フィラリア症に感染すると以下のようにさまざまな症状が起こります。

先天的にかかりやすい犬種
・咳が出る

・運動をしなくなる

・血を吐く

・むくみが生じる

・腹水

・肝臓肥大

はっきり目につく症状から、飼い主さんが見落としがちな症状までいろいろみられます。

フィラリア症は注意していないと、症状があっという間に急変して悪化することもあるので注意が必要です。

 

・治療方法

予防薬の長期連続投与を行うことで対処できます。

以前はヒ素剤などを使用して、成虫の駆除を行っていたこともあります。

ただし現在でも、多数のフィラリアが寄生してしまった状態の場合は、手術を行うことで成虫を取り除かなくてはならないケースもあります。

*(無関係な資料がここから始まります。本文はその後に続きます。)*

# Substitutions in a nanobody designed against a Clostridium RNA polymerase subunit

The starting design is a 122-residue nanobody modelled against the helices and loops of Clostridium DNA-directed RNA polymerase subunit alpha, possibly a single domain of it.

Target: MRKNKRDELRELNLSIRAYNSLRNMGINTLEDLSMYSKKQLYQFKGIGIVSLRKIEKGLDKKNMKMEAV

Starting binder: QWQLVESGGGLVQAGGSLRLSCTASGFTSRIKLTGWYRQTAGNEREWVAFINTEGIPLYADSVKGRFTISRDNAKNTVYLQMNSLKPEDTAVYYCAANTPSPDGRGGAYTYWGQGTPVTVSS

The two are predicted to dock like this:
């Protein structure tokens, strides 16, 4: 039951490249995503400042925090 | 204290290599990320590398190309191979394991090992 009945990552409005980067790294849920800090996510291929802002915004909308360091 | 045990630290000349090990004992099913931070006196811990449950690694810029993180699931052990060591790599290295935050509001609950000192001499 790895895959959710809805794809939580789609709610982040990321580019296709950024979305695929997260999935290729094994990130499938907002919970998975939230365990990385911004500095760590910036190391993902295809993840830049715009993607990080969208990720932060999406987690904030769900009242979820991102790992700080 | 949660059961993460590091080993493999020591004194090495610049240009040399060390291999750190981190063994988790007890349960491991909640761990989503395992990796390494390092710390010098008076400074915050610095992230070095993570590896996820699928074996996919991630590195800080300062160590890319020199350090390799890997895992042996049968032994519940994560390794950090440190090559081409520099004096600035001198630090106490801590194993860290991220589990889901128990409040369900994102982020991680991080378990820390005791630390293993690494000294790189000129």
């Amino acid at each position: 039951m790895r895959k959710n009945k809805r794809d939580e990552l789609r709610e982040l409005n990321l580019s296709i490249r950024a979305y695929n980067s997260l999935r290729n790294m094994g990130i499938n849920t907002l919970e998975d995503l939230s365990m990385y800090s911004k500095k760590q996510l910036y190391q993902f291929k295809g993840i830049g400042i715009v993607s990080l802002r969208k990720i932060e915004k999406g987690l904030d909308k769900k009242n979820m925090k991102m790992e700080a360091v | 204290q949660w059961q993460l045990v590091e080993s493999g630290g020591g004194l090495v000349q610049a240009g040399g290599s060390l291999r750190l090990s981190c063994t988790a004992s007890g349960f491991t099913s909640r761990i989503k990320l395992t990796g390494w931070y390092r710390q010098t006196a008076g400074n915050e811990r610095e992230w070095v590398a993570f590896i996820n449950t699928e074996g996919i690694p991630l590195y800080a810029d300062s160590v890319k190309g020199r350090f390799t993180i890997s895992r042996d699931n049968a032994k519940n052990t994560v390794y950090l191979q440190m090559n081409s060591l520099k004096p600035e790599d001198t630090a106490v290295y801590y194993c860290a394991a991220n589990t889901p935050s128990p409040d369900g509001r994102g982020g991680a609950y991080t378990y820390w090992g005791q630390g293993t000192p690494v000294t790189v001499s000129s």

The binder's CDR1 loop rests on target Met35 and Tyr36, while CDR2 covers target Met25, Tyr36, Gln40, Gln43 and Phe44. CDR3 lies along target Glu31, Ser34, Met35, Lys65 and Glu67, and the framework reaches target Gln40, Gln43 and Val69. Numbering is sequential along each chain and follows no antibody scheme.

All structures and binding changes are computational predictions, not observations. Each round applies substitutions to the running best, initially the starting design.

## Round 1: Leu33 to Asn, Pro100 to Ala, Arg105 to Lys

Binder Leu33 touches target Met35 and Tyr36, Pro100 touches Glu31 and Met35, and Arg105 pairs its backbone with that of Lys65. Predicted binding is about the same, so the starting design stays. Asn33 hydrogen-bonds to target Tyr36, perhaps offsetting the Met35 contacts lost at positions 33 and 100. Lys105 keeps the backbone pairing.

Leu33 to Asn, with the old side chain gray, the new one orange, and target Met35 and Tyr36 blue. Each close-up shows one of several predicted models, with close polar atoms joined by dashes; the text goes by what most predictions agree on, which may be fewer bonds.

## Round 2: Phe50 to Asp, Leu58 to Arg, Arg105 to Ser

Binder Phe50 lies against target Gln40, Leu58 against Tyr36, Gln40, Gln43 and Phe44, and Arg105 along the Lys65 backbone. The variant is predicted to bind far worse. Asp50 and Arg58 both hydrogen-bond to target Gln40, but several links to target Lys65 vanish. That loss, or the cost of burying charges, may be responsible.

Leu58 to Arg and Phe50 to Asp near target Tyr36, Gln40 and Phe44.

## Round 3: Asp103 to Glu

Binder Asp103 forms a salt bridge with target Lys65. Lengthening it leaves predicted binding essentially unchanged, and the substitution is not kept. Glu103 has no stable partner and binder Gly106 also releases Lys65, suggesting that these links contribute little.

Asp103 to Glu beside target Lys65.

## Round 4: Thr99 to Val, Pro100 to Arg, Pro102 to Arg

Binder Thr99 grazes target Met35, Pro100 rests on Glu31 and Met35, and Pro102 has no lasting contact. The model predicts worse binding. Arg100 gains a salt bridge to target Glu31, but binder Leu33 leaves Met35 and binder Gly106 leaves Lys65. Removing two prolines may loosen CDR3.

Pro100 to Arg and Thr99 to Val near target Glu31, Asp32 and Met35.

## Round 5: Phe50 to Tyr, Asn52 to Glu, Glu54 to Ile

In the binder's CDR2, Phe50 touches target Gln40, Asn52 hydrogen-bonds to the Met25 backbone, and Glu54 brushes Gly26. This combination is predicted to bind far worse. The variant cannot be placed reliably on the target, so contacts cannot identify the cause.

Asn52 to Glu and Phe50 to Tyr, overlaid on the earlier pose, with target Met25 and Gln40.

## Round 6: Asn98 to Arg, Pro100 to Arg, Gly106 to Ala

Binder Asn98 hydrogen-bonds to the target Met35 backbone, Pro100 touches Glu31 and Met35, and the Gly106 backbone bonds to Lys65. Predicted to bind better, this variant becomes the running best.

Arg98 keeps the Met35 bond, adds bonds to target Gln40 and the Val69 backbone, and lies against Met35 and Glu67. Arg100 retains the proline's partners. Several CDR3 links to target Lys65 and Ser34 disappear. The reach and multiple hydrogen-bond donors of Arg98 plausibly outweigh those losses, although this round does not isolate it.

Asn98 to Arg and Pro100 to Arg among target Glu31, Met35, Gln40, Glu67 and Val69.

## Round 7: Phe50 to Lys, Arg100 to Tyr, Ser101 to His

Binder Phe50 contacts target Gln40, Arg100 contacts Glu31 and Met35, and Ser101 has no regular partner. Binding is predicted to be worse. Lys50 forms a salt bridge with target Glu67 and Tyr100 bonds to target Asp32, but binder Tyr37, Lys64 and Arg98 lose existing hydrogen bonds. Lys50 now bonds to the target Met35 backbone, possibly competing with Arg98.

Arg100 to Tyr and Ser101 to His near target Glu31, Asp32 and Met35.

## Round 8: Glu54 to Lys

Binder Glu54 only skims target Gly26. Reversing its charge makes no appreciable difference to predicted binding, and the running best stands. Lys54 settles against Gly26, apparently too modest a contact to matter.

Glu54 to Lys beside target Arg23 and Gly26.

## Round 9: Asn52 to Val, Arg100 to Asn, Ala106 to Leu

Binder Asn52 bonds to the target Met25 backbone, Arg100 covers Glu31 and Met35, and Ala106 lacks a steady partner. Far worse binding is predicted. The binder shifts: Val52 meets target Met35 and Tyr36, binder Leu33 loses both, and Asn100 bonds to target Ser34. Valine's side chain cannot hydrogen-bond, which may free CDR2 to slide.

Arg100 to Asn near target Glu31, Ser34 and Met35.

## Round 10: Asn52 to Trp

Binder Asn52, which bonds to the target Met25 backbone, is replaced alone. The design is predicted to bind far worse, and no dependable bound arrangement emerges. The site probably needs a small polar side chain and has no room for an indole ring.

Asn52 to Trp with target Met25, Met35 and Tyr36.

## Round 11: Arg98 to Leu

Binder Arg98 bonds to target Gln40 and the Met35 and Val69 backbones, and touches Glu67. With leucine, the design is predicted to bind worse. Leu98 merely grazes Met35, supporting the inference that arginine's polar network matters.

原因は蚊だとはっきりしているため、蚊が発生する時期にきちんと予防楽を飲むことで、フィラリアに寄生されないよう予防することができます。

フィラリア症は正しく予防薬を使用すれば防げる病気のため、万一愛犬がフィラリア症にかかった場合は、全て飼い主さんの責任だと言え、きちんとフィラリア症の予防薬を飲ませることは、犬や猫を飼ったからには、必ず守るべき義務だともいえます。

蚊が活動を始め出す時期から、蚊が見当たらなくなる時期の1ヶ月後まで、予防薬を飲むことが一般的な予防法ですが、最近は温暖化の影響などで蚊の生息期間も伸びてきており、そのため1年間効果がある注射などもありおすすめです。